We are excited to share the news that we received funding to work together implementing a Science Award Partnership for Education (SEPA) from the National Institute of Health entitled: Teachers and Students for Community-Oriented Research and Education (T-SCORE) This new SEPA award encompasses a partnership between KUMC Department of Preventive Medicine, JUNTOs Center for Advancing Latino Health, KUMC Office Cultural Enhancement and Ku Lawrence School of Education and School Districts (Wichita and Kansas City,Kansas)
Through T-SCORE, teachers and KUMC faculty will incorporate the new modules into the Health Science curriculum to build students’ understanding of scientific inquiry and interest in health disparity research. The innovation of our proposed T-SCORE teaching fellow training is that teachers will work collaboratively and alongside KUMC health disparities researchers through a sustainable professional development infrastructure. Our T-SCORE innovation also stems from our focus on health disparities as the content that will enhance interest and buy-in of students and get teachers to be closer to community health issues. Local health disparities issues will also be more likely to resonate with student scholars, since the issues will focus on their own communities, giving them a sense of ownership and investment in finding solutions to local problems.We anticipate approximately 120 students per year will be positively impacted through the modules, for a total of 480 students by the end of the grant period.
Rather than a static or top-down mandate, the T-SCORE theoretical framework is based on an empowerment model that emphasizes empowering teachers and researchers to be change agents by providing them with resources, opportunities for curriculum development, and an authentic professional learning community. By creating a framework in which teachers and researchers collaborate for curriculum development, we draw on the concept of the professional learning community (PLC). Engaged students will harness the power of inquiry-based preparatory health sciences programs to lead the workforce in health science research and health care in the future. In sum, T-SCORE will serve to expand opportunities for students to acquire new knowledge, and it will also challenge their assumptions about research knowledge as irrelevant or out-of-reach. Students will begin to view the process as purposeful and consequential for the health of their communities. Further, T-SCORE will enable students to see firsthand the workforce contributions they can make by choosing careers in public health research and preventive health care, along with the other more traditional medical and health science opportunities.

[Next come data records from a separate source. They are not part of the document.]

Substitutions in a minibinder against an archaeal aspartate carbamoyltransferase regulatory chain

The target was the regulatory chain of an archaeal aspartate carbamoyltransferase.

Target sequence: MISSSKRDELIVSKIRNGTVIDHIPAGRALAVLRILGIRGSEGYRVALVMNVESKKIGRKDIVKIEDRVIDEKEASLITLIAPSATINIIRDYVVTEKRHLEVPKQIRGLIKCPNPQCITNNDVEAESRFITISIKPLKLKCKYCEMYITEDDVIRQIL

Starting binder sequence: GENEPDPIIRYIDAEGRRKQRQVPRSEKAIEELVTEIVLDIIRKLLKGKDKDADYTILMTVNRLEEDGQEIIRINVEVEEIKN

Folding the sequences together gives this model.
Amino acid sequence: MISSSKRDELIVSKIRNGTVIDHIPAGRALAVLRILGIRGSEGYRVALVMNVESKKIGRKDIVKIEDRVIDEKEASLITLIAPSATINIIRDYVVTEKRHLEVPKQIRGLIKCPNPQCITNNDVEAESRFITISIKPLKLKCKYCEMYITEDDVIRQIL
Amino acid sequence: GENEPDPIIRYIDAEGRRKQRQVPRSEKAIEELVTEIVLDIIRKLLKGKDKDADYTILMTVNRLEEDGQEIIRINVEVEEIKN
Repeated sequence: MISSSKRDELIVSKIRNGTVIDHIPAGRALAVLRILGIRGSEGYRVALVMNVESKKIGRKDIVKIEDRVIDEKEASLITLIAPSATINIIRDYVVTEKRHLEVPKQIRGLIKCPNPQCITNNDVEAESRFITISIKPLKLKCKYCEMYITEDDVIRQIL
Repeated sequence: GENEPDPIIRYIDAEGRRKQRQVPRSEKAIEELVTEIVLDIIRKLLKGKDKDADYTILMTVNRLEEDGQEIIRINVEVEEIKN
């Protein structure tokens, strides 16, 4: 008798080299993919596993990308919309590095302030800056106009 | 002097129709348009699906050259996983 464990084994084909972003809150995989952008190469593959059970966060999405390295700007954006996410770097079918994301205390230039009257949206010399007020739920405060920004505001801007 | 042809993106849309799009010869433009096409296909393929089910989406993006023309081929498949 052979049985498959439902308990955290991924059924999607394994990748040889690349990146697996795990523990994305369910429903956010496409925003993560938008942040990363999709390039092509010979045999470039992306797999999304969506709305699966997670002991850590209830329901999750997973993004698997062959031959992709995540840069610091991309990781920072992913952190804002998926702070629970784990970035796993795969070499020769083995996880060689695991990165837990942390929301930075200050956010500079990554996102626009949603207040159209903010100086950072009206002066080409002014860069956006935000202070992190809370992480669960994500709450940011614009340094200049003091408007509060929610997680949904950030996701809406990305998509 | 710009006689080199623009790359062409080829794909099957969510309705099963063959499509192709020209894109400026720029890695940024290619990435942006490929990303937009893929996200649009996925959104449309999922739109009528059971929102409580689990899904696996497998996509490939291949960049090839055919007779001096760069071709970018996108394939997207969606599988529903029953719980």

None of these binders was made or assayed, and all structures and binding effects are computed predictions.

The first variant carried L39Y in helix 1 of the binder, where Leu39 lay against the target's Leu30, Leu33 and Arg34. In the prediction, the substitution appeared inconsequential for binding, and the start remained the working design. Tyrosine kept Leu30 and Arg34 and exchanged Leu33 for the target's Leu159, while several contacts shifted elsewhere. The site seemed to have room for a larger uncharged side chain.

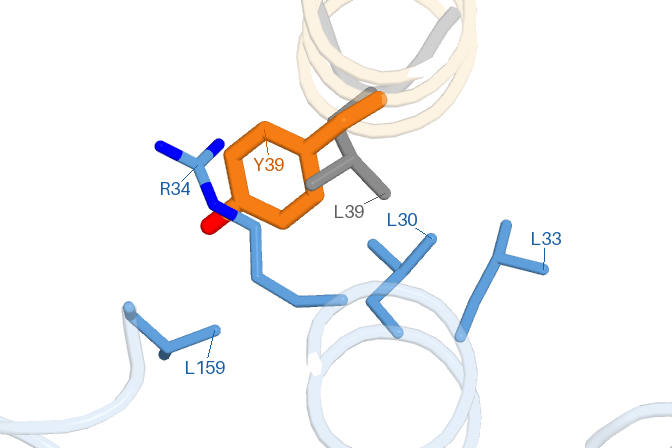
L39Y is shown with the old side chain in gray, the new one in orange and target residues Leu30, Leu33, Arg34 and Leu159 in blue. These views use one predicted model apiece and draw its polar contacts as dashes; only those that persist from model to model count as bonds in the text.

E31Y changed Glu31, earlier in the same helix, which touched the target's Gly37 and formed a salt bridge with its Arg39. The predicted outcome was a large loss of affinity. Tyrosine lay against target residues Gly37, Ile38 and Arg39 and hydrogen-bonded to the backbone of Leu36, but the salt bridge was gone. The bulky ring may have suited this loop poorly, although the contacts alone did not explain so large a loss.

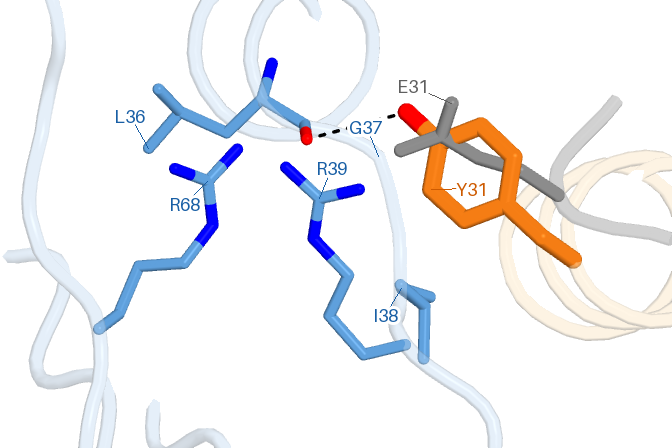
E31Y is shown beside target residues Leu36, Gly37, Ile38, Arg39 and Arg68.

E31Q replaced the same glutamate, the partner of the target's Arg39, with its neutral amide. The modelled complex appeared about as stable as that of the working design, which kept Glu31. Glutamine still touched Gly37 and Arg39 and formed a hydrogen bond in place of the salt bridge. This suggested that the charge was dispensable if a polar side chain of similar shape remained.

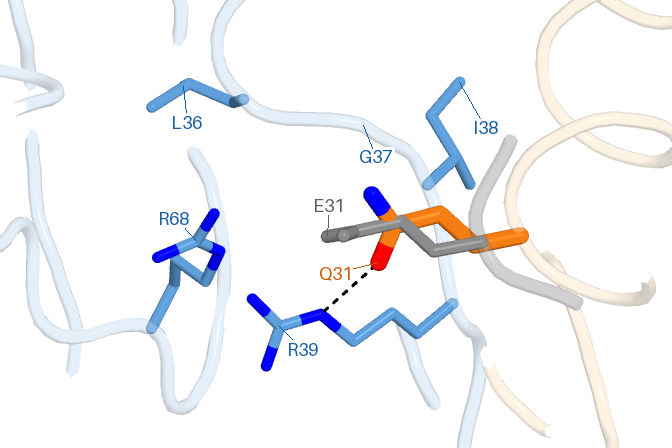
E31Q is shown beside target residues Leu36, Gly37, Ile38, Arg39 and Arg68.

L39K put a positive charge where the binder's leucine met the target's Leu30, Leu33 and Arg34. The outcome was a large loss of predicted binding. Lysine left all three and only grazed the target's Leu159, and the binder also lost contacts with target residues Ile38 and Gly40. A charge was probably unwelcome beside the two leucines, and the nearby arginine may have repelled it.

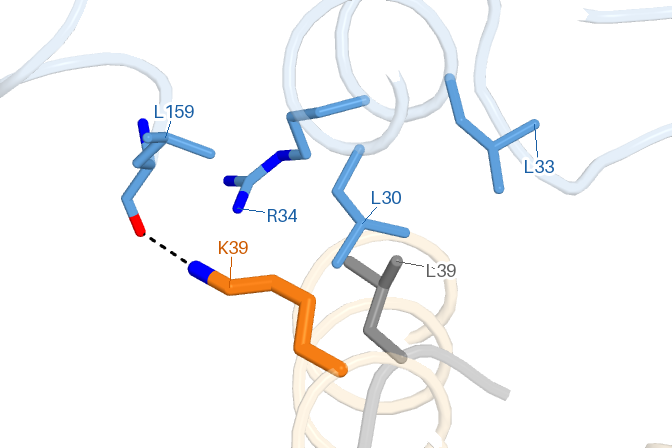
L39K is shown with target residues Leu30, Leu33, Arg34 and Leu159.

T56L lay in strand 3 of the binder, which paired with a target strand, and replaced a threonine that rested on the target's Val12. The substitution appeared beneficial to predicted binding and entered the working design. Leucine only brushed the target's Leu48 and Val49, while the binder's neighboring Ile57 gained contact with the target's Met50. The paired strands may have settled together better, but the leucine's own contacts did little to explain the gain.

T-SCORE will ultimately impact the health of communities. T-SCORE is designed to have a direct impact on the communities with trained T-SCORE teaching fellows leading the charge. T-SCORE addresses one of the most pressing issues facing health science education in the US: how can teachers engage a diverse group of students effectively so that they have a solid understanding of scientific practices, then be able to appreciate that what they are learning is relevant to their lives and their experiences? T-SCORE will create opportunities and resources to build the bridge between health science research knowledge and students’ everyday experiences with health disparities issues by incorporating health science teachers into a collaborative learning experience along with KUMC faculty. Through this collaboration, T-SCORE teaching fellows will integrate health disparities modules into the Health Science Career Pathway curriculum, as required by NGSS.